Formation of DNA adducts in vivo in rat liver and intestinal epithelium after administration of the carcinogen 3,2'-dimethyl-4-aminobiphenyl and its hydroxamic acid.

Administration of the 3H-labeled colon carcinogen, 3,2'-dimethyl-4-aminobiphenyl (DMABP) and its hydroxamic acid derivative, N-hydroxy-N-acetyl-DMABP, to male F344 rats resulted in high levels of covalent binding to hepatic and intestinal DNA, RNA and protein. For both compounds, binding to hepatic macromolecules was 2-4 times higher than in the intestine. High pressure liquid chromatographic analysis of the enzymatically hydrolyzed DNA from liver and intestinal epithelium indicated the presence of two carcinogen-DNA adducts: 5-(deoxyguanosin-N2-yl)-DMABP (15%), N-(deoxyguanosin-8-yl)-DMABP (50%), and a decomposition product of the latter (15%). N-acetylated adducts were not detected. When measured after 7 days, all adducts in the intestinal DNA had decreased by 70%, while only a 29% decrease had occurred in the hepatic DNA. To determine if the loss of DMABP products was a consequence of cell turnover or repair, rats were treated with [3H]thymidine and DMABP, and the specific activity of hepatic liver and intestinal DNA was measured.
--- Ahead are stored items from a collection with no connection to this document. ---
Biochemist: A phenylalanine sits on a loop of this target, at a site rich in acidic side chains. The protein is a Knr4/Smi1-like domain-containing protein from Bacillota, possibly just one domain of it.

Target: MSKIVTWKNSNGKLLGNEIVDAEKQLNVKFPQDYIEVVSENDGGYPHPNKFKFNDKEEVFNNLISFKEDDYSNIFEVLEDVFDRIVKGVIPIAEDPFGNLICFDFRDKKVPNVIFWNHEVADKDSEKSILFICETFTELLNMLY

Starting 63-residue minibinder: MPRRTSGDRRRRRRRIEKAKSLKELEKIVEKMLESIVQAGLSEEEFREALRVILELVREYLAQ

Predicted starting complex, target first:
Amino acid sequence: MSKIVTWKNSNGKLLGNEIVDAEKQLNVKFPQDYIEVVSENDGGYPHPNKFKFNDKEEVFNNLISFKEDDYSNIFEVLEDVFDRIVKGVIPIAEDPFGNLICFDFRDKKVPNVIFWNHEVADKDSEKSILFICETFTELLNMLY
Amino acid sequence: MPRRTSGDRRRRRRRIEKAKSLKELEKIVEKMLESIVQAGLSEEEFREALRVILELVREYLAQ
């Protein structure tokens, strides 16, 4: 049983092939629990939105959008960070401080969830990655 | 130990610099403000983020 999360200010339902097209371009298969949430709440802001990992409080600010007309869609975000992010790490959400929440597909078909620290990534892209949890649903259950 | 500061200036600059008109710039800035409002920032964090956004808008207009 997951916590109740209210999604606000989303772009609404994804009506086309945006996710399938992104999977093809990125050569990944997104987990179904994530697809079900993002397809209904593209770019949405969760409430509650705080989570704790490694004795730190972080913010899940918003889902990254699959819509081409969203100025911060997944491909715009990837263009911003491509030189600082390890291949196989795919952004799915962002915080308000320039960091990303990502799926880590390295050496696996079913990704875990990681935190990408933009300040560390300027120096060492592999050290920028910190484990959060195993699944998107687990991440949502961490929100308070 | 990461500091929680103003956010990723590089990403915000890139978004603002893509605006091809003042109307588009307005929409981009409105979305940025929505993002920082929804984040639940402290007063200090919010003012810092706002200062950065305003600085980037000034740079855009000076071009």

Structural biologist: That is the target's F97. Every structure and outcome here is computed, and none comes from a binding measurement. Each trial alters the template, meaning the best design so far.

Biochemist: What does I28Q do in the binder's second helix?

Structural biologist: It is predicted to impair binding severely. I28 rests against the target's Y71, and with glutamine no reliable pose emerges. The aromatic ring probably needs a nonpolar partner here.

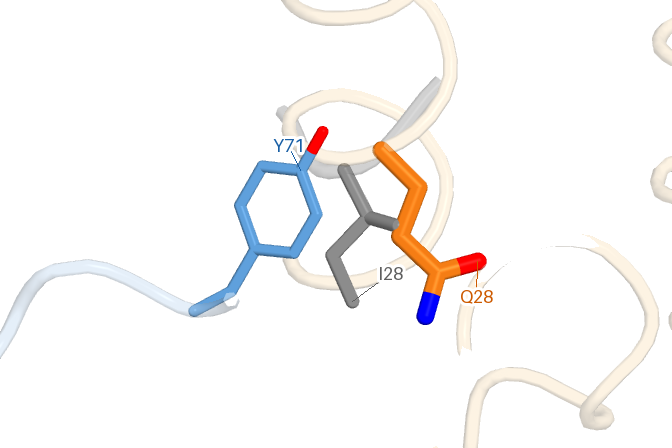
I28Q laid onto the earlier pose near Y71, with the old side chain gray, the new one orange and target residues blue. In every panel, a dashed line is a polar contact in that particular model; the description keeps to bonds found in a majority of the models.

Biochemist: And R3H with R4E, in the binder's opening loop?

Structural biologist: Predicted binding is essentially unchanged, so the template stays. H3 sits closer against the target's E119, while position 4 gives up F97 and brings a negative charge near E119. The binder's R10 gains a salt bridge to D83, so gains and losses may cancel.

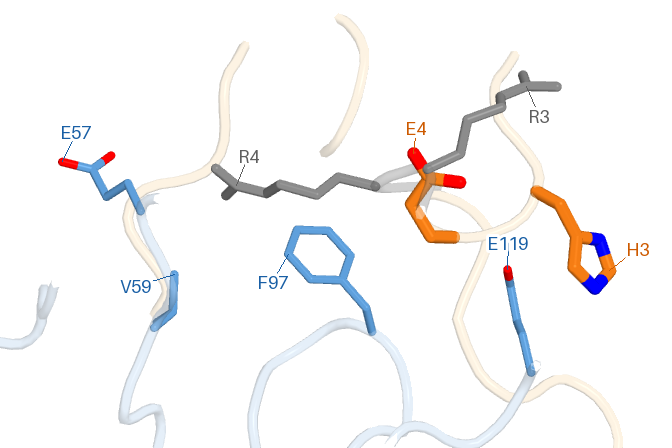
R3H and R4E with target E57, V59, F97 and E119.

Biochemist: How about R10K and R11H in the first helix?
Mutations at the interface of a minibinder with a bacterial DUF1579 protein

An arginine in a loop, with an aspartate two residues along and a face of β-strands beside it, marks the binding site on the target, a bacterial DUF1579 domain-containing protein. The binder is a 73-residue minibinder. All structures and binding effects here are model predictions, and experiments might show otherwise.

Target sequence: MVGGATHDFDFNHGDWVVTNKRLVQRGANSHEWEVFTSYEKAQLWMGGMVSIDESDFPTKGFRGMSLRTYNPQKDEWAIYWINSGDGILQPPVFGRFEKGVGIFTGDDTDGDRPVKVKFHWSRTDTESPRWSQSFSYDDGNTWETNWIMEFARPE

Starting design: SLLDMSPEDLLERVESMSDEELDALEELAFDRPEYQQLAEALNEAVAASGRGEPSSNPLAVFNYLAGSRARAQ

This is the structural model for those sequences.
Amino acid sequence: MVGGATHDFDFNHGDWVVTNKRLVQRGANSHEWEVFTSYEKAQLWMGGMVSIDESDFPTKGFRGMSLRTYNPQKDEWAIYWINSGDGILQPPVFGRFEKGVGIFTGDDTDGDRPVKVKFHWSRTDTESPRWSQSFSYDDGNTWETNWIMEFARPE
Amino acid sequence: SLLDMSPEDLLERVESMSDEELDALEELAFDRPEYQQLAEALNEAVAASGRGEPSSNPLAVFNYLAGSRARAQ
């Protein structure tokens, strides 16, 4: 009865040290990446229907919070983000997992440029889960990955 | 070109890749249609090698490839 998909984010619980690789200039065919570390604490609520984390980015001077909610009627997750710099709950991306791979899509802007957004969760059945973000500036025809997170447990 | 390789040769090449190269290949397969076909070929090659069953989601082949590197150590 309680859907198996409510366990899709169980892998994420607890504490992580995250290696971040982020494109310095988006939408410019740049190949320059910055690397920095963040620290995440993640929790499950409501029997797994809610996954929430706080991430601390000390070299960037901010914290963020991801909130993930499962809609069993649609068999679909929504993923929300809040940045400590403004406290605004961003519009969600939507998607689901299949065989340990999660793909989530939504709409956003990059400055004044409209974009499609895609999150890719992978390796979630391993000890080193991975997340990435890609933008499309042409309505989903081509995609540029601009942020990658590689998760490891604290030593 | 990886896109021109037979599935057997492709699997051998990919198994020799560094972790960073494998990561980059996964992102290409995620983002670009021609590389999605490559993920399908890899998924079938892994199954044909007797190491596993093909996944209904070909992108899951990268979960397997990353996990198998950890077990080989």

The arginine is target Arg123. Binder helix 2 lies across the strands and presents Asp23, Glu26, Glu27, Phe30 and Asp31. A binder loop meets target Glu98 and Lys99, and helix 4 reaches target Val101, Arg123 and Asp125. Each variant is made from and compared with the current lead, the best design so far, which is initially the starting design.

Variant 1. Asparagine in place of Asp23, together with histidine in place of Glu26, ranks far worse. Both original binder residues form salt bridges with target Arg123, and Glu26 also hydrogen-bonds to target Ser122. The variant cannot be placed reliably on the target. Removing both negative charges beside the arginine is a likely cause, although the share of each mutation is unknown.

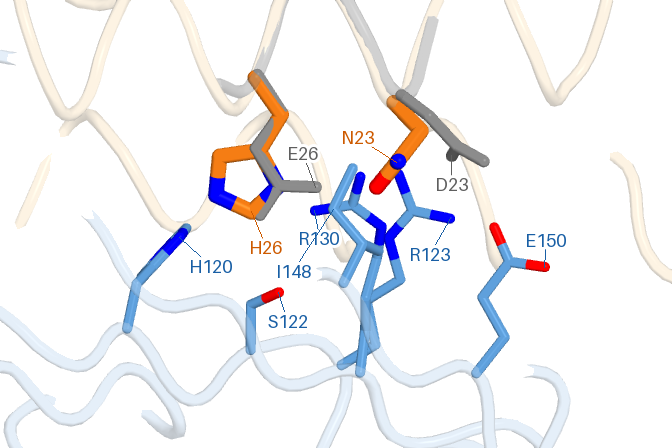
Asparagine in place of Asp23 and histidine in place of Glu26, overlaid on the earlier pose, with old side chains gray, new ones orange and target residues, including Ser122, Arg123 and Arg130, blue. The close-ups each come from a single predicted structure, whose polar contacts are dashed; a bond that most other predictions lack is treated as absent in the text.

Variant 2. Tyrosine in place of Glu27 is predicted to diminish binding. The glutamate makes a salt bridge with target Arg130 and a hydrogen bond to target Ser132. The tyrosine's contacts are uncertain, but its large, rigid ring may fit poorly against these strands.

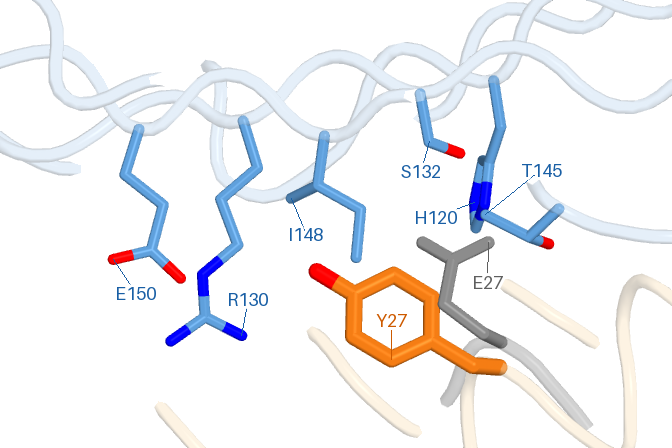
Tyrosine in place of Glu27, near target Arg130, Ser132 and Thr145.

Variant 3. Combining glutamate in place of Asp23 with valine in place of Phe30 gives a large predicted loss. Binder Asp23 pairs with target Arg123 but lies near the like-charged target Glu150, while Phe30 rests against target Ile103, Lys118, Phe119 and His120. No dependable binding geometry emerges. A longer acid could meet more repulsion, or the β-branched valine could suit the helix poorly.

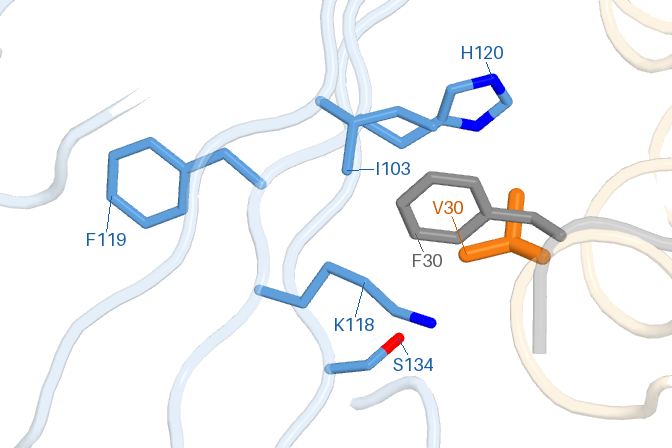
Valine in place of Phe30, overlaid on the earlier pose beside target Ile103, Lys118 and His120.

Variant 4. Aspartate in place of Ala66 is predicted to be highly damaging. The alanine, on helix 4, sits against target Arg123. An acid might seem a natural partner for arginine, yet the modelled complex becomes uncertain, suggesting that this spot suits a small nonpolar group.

Between 1 and 7 days only a slight decrease in [3H]thymidine content occurred in hepatic DNA as compared with a 95% reduction in intestinal DNA. Thus, the higher rate of DNA synthesis in the intestine versus that in the liver may serve to promote fixation of the initiating lesion and account for the preferential induction of intestinal cancer by DMABP. Furthermore, comparison of these data with metabolic activation pathways reported earlier strongly suggest that N-hydroxy-DMABP is the proximate carcinogenic metabolite of both DMABP and N-hydroxy-N-acetyl-DMABP.